Western militaries need to change their traditional approach to training in order to rapidly and effectively develop more personnel for threat growth areas such as cyberwarfare, and an all-star panel of senior military officers and industry leaders at the International Training Equipment Conference (ITEC 2016) at London’s ExCel conference centre enthusiastically endorsed simulation as the preferred path forward.
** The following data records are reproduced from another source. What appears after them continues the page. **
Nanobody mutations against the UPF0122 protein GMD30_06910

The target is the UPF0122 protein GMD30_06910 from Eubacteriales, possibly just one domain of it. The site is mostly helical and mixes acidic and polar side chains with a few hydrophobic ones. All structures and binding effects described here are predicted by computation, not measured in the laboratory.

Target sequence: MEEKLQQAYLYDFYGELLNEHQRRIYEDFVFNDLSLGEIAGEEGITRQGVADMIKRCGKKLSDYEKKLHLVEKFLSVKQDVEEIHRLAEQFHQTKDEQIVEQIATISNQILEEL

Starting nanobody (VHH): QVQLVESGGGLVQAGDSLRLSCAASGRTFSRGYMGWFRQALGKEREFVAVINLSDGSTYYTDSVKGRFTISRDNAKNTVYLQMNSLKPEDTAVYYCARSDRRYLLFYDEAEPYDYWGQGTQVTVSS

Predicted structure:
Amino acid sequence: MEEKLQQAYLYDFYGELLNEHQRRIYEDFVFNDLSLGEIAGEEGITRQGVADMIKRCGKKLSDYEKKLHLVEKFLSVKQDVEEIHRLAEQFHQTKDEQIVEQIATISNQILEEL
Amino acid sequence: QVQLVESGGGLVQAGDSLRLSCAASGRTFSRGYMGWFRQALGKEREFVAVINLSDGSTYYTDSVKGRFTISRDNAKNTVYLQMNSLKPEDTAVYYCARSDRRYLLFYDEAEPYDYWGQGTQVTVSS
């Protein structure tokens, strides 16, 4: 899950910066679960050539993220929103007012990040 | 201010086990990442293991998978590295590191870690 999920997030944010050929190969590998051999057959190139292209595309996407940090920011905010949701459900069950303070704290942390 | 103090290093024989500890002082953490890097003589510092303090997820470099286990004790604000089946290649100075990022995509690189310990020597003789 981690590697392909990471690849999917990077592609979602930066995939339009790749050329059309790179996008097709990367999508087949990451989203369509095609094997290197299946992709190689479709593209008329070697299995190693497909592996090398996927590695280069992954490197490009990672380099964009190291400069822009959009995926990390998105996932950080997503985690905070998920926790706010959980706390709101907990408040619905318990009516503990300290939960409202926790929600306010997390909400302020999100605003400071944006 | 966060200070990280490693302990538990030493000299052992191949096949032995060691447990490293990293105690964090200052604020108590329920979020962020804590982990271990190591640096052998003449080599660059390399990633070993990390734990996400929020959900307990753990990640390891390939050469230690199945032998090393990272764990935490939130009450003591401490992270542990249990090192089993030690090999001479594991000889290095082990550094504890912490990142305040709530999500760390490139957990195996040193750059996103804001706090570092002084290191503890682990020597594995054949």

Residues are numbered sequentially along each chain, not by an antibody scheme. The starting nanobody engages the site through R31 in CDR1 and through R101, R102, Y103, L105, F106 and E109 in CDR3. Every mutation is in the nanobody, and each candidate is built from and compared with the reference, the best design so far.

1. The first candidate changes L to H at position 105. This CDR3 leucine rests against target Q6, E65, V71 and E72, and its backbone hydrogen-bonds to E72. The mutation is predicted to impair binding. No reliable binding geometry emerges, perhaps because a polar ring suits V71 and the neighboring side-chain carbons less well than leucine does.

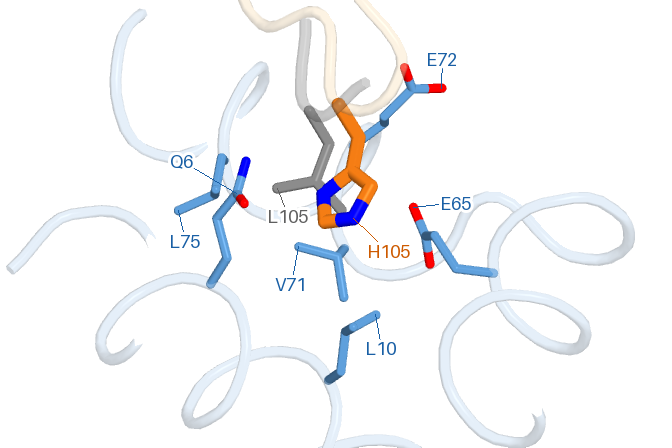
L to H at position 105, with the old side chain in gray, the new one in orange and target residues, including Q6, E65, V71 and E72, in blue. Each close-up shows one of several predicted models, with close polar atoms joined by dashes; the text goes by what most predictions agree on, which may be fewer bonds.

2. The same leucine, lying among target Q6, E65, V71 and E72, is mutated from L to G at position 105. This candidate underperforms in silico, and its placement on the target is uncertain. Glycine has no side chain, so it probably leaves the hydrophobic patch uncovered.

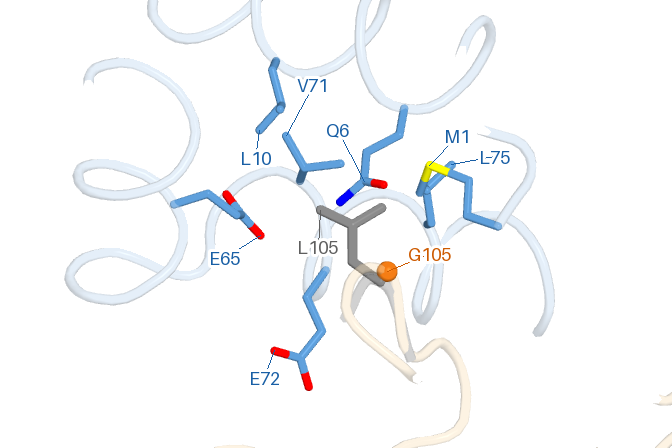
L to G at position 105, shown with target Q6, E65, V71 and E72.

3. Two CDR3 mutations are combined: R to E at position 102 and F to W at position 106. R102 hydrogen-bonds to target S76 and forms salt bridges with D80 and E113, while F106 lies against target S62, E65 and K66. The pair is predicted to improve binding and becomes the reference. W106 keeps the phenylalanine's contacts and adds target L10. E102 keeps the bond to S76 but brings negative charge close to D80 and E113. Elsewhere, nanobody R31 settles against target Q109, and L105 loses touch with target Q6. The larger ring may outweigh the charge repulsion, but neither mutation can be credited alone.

“We are almost exclusively using the medium of simulation,” said Vice Admiral Duncan Potts, who in January assumed the new post of Director General Joint Force Development and the Defence Academy, based at Shrivenham, UK. “To train headquarters, you need a scenario of sufficient richness. You also need the exercise to unfold in a way that reflects the decisions that commanders meant. Simulation has proven, quite clearly, to be the best way of doing this.”
Major General Karl L E Engelbrektson, currently Head of Training and Education for the Swedish Armed Forces and about to become leader of the Swedish Army, said, “The military is not really modern when it comes to education – a person standing in the front of the room talking to youngsters. We don’t have time to do training the traditional way.” He said Sweden’s forces will be shifting their focus to more on-the-job training.
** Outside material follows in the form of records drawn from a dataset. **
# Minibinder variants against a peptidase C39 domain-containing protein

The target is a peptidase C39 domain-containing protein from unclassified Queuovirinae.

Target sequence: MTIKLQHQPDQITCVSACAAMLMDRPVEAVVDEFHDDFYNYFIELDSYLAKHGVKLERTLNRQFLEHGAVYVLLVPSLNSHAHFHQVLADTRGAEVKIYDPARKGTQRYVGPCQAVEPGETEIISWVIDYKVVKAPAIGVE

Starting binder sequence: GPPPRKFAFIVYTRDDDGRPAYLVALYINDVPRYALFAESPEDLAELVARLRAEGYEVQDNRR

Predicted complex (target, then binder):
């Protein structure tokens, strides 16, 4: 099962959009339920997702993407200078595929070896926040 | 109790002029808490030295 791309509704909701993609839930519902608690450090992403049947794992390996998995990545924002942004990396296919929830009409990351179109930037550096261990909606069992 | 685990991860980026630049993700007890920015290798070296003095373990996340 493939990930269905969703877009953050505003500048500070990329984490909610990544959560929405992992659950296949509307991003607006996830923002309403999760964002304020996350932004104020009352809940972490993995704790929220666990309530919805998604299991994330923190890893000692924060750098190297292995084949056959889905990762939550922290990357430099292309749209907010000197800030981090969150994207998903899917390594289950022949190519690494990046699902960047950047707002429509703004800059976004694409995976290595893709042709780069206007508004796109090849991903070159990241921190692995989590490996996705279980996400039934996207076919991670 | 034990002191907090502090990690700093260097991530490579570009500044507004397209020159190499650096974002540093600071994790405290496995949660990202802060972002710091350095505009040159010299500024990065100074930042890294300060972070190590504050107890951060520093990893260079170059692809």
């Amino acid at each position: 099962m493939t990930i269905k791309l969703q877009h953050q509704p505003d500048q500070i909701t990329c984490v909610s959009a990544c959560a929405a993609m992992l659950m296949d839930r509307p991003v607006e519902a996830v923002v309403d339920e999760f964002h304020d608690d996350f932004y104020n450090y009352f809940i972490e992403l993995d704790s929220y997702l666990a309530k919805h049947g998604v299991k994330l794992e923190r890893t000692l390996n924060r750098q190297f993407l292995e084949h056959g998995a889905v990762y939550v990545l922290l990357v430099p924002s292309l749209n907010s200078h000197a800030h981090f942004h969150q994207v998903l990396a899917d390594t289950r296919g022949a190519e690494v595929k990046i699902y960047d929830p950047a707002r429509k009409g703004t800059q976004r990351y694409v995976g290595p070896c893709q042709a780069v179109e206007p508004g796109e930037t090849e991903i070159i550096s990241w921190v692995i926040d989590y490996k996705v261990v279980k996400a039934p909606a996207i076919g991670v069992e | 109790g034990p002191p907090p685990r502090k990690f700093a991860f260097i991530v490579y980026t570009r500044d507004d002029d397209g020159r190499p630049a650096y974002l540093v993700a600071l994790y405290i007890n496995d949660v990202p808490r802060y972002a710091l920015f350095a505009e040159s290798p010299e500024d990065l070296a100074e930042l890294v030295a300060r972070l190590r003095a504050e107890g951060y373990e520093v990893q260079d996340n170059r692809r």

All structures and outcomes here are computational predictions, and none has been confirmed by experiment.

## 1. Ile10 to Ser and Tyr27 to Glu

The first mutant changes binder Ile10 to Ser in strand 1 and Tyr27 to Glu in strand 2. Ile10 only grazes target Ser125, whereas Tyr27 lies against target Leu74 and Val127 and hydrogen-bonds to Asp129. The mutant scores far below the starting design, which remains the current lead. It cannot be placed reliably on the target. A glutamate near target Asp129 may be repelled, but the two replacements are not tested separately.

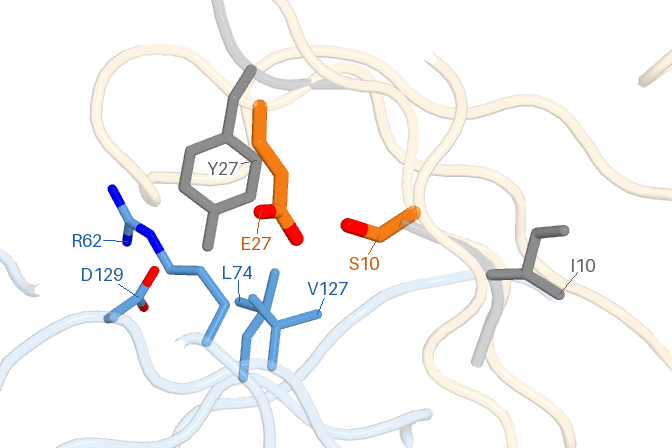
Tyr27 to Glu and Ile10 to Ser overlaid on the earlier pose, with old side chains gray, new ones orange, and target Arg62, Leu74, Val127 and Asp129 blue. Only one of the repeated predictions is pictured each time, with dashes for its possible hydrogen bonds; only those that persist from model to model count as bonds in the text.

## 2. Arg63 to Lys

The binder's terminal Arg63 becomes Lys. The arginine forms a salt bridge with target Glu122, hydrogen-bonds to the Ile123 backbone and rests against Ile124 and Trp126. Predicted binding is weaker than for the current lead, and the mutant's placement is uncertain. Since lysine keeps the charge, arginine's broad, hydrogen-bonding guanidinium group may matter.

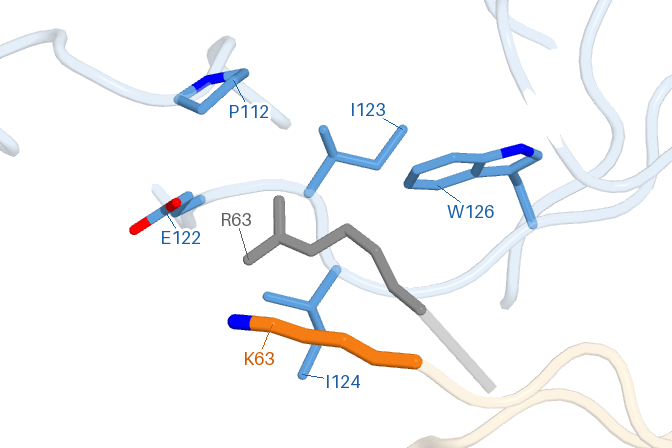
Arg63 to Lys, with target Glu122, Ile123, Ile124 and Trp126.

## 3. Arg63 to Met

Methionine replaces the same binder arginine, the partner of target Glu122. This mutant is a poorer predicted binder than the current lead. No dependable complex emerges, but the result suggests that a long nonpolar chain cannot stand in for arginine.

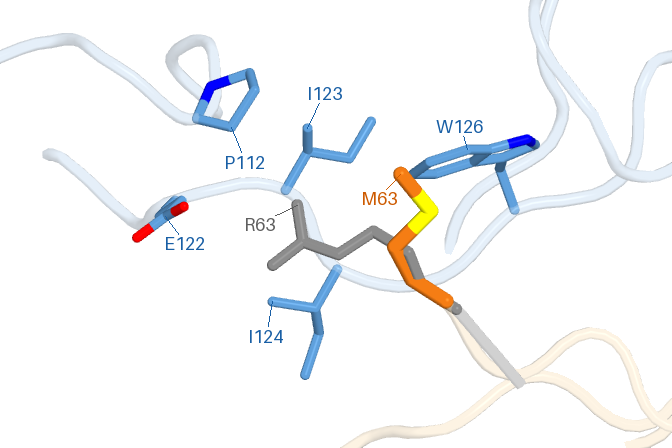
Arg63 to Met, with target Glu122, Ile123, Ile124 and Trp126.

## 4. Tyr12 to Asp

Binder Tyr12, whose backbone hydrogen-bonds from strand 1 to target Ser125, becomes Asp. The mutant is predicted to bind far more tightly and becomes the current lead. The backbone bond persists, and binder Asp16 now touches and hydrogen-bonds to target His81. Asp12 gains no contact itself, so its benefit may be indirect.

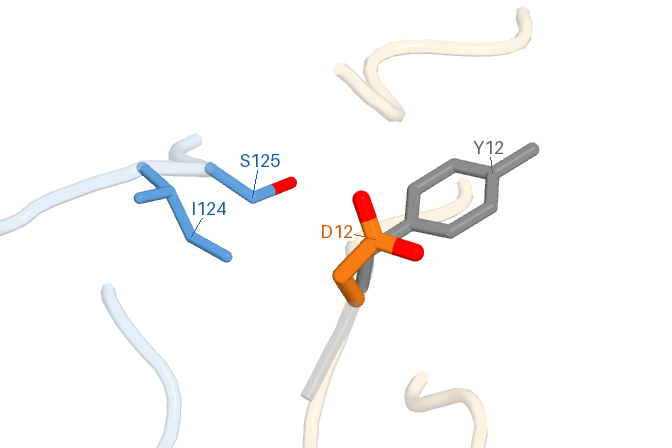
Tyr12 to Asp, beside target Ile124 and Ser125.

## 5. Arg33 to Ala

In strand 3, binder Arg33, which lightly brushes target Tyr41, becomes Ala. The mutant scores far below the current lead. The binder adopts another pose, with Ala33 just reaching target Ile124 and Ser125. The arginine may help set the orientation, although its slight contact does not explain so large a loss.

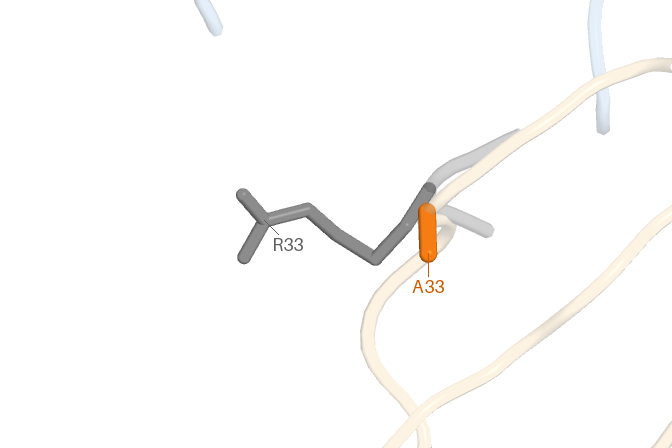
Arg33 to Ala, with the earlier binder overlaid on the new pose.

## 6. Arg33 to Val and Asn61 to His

“We need to improve the speed at which we learn,” added Frank C. DiGiovanni, SES, Director, Force Readiness and Training, Office of the Assistant Secretary of Defense (Readiness) in the US. “The didactic classroom model of little robots learning at the same pace is an outdated model and not relevant for the types of things the military needs to be doing.”
DiGiovanni noted that in Ash Carter’s first speech in office, the US Defense Secretary predicted that almost every menial job will be automated in the future; the next-generation infantry soldier may be a robot. Conversely, every human worker will be a “knowledge worker.”
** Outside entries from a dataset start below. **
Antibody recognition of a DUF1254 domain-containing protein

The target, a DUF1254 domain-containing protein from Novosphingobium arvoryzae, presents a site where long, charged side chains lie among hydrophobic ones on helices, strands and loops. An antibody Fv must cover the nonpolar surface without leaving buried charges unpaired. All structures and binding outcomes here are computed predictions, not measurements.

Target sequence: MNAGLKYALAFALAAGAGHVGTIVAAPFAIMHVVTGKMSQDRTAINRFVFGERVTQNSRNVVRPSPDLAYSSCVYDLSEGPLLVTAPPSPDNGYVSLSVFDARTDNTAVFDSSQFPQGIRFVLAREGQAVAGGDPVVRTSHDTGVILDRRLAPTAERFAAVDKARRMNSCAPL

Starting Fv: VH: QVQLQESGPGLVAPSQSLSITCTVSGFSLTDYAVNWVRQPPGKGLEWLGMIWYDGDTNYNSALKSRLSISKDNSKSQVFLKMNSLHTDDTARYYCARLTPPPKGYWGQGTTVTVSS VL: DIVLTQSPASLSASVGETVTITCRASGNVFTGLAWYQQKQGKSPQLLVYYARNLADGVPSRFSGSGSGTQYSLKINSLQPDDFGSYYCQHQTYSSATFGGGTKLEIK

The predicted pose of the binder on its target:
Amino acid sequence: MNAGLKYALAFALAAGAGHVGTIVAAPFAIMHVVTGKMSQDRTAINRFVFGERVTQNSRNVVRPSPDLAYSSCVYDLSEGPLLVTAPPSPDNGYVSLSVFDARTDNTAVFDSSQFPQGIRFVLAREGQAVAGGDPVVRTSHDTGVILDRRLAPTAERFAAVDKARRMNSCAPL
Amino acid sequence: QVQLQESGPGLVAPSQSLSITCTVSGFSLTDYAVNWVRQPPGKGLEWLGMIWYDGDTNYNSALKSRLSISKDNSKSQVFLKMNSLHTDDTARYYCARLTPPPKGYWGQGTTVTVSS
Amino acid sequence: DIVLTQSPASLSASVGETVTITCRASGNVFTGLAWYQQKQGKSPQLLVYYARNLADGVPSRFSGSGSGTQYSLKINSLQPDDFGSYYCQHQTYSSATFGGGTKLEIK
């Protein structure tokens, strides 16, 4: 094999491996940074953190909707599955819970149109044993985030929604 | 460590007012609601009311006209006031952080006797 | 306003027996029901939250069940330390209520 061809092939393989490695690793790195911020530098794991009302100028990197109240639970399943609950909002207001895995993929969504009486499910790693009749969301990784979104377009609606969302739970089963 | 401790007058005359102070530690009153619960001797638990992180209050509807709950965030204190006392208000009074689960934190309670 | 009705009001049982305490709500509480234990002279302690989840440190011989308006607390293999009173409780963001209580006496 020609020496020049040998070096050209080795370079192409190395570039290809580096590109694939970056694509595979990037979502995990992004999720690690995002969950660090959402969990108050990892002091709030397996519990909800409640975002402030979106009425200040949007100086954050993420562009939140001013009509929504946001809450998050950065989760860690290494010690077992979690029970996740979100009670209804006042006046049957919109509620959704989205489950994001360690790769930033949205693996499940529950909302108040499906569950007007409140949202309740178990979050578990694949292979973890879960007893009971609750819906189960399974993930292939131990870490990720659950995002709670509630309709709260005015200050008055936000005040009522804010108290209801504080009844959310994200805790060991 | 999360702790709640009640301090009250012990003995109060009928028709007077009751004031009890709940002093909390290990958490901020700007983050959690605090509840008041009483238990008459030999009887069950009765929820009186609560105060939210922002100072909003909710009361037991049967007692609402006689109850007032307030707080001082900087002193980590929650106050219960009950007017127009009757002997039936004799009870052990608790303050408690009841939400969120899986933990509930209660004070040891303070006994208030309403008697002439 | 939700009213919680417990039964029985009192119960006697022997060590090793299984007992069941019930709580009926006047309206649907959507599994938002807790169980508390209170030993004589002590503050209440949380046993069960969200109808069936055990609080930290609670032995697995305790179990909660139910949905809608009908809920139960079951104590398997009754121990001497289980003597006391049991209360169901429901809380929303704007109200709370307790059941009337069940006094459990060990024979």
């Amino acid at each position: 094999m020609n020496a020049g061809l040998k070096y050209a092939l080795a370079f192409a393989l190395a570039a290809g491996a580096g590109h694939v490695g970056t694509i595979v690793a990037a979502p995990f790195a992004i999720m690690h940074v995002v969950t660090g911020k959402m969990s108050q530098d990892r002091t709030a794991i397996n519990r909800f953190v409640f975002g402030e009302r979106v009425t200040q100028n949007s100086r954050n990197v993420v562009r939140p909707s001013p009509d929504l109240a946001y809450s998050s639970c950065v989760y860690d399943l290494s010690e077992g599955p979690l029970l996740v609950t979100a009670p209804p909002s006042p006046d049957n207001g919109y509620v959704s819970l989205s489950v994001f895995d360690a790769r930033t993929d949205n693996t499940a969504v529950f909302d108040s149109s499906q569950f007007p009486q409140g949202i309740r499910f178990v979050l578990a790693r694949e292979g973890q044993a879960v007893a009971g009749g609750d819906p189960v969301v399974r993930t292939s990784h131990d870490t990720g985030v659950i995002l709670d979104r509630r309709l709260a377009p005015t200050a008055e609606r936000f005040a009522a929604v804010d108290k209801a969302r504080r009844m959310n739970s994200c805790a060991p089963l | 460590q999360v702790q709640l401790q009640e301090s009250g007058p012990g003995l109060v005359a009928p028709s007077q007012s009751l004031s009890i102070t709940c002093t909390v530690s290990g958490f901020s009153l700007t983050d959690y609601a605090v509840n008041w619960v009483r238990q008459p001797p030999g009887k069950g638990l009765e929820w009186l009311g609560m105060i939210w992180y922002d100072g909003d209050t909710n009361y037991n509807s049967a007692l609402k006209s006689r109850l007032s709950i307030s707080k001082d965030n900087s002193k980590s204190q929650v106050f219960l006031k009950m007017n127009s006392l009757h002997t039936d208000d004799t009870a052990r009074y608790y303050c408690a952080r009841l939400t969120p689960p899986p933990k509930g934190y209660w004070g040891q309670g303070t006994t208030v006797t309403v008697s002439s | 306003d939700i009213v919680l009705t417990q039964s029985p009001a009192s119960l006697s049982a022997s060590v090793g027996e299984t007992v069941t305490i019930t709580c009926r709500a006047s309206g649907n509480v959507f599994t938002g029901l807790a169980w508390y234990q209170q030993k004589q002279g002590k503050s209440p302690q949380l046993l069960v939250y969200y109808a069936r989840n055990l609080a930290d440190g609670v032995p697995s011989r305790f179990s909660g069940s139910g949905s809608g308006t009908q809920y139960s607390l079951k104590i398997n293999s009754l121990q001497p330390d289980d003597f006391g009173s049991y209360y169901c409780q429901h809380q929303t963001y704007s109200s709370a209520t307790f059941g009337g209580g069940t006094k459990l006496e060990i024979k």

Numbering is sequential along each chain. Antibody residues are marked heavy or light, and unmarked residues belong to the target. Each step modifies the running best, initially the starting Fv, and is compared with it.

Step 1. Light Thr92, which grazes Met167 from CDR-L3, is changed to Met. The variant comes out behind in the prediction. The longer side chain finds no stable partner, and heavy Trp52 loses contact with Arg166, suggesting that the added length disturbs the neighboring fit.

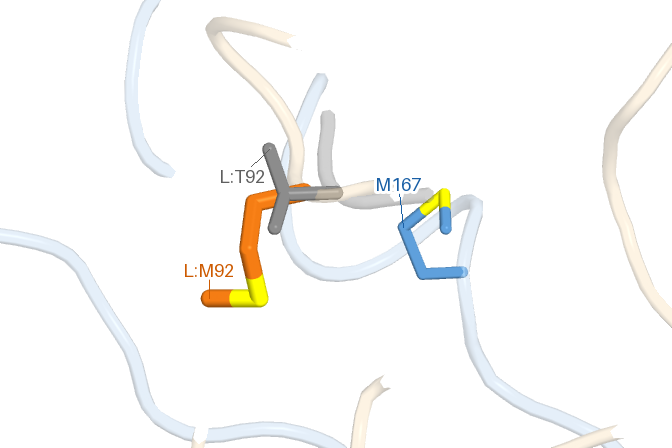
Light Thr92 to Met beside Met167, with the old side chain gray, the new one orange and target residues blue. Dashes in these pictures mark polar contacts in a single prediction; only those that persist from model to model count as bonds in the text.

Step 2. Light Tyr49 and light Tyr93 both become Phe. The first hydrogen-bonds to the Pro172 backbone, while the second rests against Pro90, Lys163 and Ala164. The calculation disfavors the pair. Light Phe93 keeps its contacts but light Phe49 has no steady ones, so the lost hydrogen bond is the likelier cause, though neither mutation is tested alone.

With fewer equipment assets and skilled personnel, North Atlantic Treaty Organisation (NATO) nations need greater collaboration to deliver on their collective purpose, said Les Gregory, Product and Training Services Director, BAE Systems.
“We have to get over our behavioural barriers and create “collective machines” to bring resources to bear.”
The shortage of cyber expertise in the military is “a supply and demand issue,” stated DiGiovanni. “People often say we can’t compete with the private sector” in terms of salaries and benefits attractive to the limited number of cyber-skilled people. Instead, the Pentagon official suggested, “Let’s work on the supply. The military has the ability to train lots of people very quickly. We could fix the issue in a couple of years.”
In the UK, RADM Potts is the point person for the possible establishment of a National Security Academy which would include non-military government personnel. But he said it’s a slow process; whereas the military is used to near-constant training, other sectors view training as occupying no more than 4-5 days a year.
Engelbrektson emphasised the need to better analyse the results of the many large-force live exercises which militaries stage each year. “The generals put a finger in the air and say it was a good exercise. But we need to be able to link activities in the exercise and the result. It’s not that we lack the capacity to do so; we just haven’t reached maturity.”
He explained that for a small nation such as Sweden, the collective training exercises with other nations are important. In addition to live exercises, he said, “We need to have the simulators talking to each other.”
Swedish forces will be shifting to three tiers of personnel: a base voluntary force, “some sort of enforcement from the government like conscription,” and arrangements encouraging the private sector to allow citizen-soldiers to serve in reserve ranks.
Engelbrektson is keenly aware of the geopolitics in the Nordic region, acknowledging that the numerous live exercises conducted in and around the Baltic Sea “send political signals.” He quickly added, “How the signals are interpreted by others is up to them.” The Major General said the Baltic Sea is Russia’s access to the Atlantic Ocean for the flow of goods. However, melting ice in the Arctic is opening up potential new trade routes and creating a changing dynamic. “We have to respond to the current new security order that has been created … and hope that it is a blip in European history.”